Excerpts from a dataset –

========================

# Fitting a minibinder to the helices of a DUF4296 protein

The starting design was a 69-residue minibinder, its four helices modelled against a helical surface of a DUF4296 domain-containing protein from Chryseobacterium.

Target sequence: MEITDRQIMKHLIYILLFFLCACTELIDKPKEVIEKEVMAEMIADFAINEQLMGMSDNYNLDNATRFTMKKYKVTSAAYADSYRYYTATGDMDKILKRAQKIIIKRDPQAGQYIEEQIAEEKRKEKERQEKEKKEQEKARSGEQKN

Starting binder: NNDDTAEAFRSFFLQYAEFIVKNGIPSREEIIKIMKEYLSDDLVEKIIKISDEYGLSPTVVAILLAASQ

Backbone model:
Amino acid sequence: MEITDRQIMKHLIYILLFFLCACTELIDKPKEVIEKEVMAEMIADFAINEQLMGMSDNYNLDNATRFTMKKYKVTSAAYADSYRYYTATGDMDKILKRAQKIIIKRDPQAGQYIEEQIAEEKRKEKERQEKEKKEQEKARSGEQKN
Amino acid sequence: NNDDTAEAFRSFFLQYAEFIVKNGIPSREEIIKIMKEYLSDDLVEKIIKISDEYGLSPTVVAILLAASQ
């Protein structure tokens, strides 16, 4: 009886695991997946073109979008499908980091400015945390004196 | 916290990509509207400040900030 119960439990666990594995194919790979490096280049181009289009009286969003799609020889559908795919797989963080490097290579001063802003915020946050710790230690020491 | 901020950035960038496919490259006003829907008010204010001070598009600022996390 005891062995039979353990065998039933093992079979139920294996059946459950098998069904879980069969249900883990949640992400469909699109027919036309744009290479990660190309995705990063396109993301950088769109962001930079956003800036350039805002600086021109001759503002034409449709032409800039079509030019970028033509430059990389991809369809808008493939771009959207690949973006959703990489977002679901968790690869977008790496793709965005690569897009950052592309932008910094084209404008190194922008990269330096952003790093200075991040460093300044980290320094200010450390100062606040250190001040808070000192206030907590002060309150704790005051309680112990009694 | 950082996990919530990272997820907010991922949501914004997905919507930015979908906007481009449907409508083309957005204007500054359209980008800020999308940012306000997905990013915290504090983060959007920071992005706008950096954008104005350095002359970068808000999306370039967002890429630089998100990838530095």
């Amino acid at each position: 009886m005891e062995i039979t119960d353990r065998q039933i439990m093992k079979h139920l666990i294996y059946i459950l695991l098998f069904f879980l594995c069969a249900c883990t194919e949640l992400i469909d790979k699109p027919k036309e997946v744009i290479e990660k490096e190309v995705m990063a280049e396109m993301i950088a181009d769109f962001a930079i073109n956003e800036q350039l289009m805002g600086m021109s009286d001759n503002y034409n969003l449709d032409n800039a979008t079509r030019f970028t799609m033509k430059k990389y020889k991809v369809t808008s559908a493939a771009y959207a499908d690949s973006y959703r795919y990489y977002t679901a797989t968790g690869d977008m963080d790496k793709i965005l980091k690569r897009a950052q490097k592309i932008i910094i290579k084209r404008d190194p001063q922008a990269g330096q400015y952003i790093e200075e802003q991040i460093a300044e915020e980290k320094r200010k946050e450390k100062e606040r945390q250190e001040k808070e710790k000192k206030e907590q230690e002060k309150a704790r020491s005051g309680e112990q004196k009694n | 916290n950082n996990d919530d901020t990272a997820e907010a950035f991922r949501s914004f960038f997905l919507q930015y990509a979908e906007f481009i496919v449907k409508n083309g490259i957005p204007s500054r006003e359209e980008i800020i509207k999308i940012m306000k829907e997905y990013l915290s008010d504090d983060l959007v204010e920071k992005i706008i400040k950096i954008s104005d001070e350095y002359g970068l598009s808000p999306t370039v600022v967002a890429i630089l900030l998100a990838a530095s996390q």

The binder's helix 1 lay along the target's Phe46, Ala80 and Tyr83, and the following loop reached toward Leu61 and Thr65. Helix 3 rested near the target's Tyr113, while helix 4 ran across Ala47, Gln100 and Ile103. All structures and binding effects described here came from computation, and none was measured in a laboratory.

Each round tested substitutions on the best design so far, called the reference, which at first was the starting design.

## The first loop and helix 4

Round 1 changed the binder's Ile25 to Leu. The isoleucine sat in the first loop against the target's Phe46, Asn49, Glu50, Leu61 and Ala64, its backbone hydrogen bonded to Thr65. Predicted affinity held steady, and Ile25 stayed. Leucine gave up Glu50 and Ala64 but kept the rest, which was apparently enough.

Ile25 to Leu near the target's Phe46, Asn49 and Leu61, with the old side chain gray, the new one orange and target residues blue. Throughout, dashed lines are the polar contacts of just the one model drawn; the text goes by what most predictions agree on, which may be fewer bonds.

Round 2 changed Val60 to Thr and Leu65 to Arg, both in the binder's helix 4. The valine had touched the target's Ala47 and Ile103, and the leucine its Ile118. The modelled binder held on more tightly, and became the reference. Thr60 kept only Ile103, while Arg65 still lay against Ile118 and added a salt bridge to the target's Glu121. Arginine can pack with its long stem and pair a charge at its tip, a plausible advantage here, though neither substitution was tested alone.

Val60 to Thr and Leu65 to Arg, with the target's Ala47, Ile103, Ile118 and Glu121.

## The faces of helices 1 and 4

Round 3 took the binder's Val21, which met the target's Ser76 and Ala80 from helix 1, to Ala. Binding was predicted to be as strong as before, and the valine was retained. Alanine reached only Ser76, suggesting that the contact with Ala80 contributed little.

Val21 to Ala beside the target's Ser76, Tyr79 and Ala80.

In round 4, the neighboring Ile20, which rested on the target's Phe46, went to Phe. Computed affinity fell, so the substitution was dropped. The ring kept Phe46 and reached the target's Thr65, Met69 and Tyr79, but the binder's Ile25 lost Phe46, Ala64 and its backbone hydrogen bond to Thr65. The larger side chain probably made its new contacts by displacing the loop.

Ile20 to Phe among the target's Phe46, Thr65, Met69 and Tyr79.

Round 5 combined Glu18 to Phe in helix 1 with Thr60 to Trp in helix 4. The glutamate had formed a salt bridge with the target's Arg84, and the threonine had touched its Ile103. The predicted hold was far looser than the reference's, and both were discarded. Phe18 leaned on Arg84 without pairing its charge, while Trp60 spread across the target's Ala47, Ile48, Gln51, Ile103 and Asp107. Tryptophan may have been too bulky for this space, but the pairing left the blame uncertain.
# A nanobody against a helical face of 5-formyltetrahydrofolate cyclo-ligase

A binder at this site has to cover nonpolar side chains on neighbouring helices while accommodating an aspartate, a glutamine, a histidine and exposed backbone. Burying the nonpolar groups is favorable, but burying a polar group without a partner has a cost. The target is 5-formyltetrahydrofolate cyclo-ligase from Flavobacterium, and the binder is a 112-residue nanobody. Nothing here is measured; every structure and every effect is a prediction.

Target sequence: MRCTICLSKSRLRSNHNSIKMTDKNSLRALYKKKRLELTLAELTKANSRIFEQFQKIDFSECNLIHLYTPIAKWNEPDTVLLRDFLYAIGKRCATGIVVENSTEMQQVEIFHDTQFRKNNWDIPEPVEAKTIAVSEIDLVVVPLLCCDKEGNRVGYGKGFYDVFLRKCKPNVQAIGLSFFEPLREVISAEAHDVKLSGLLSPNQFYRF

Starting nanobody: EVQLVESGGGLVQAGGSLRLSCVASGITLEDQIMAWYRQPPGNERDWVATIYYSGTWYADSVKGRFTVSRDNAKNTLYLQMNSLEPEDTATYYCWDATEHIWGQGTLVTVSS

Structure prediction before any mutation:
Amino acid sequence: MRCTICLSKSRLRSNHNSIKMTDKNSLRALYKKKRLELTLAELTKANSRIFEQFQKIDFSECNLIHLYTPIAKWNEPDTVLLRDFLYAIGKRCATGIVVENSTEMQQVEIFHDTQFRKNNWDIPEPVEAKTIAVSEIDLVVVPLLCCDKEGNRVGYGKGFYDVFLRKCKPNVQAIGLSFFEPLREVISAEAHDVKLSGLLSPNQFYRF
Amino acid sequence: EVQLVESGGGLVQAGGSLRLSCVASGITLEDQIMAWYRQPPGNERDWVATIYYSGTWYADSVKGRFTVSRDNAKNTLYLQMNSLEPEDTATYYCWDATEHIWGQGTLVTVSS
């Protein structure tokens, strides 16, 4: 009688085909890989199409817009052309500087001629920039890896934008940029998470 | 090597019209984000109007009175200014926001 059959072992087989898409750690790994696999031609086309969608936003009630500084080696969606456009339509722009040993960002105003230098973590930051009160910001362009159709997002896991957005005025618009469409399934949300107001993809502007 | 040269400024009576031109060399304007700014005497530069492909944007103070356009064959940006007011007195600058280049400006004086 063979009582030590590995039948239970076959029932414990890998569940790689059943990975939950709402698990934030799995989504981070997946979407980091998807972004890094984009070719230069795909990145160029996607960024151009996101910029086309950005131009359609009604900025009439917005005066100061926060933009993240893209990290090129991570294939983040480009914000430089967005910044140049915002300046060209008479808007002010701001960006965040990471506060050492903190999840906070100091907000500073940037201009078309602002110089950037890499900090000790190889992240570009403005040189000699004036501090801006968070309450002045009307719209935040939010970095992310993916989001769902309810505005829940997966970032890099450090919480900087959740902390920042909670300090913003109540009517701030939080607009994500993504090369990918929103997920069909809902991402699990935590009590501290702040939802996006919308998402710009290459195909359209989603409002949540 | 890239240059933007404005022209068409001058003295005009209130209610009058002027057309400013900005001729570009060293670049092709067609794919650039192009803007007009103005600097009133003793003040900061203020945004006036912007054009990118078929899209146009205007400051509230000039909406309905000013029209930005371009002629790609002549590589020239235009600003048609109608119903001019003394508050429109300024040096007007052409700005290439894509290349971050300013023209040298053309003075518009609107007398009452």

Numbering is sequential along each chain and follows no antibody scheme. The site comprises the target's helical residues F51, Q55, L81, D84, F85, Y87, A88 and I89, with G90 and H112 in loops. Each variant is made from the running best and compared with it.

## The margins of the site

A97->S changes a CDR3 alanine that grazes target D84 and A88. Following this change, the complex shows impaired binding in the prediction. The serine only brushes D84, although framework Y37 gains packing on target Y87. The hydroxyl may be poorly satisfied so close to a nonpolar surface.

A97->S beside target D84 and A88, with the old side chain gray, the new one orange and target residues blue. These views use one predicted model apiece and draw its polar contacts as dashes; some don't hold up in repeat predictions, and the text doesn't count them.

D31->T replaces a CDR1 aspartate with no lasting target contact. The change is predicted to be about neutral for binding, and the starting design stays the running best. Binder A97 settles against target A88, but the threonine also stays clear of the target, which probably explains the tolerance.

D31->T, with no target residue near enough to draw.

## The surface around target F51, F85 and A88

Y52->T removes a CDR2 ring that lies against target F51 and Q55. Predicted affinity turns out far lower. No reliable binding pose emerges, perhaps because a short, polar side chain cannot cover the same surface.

========================

Problem –
For this exercise, return every line from the data that holds the string "first".

Solution for this problem –
Each round tested substitutions on the best design so far, called the reference, which at first was the starting design.
## The first loop and helix 4
Round 1 changed the binder's Ile25 to Leu. The isoleucine sat in the first loop against the target's Phe46, Asn49, Glu50, Leu61 and Ala64, its backbone hydrogen bonded to Thr65. Predicted affinity held steady, and Ile25 stayed. Leucine gave up Glu50 and Ala64 but kept the rest, which was apparently enough.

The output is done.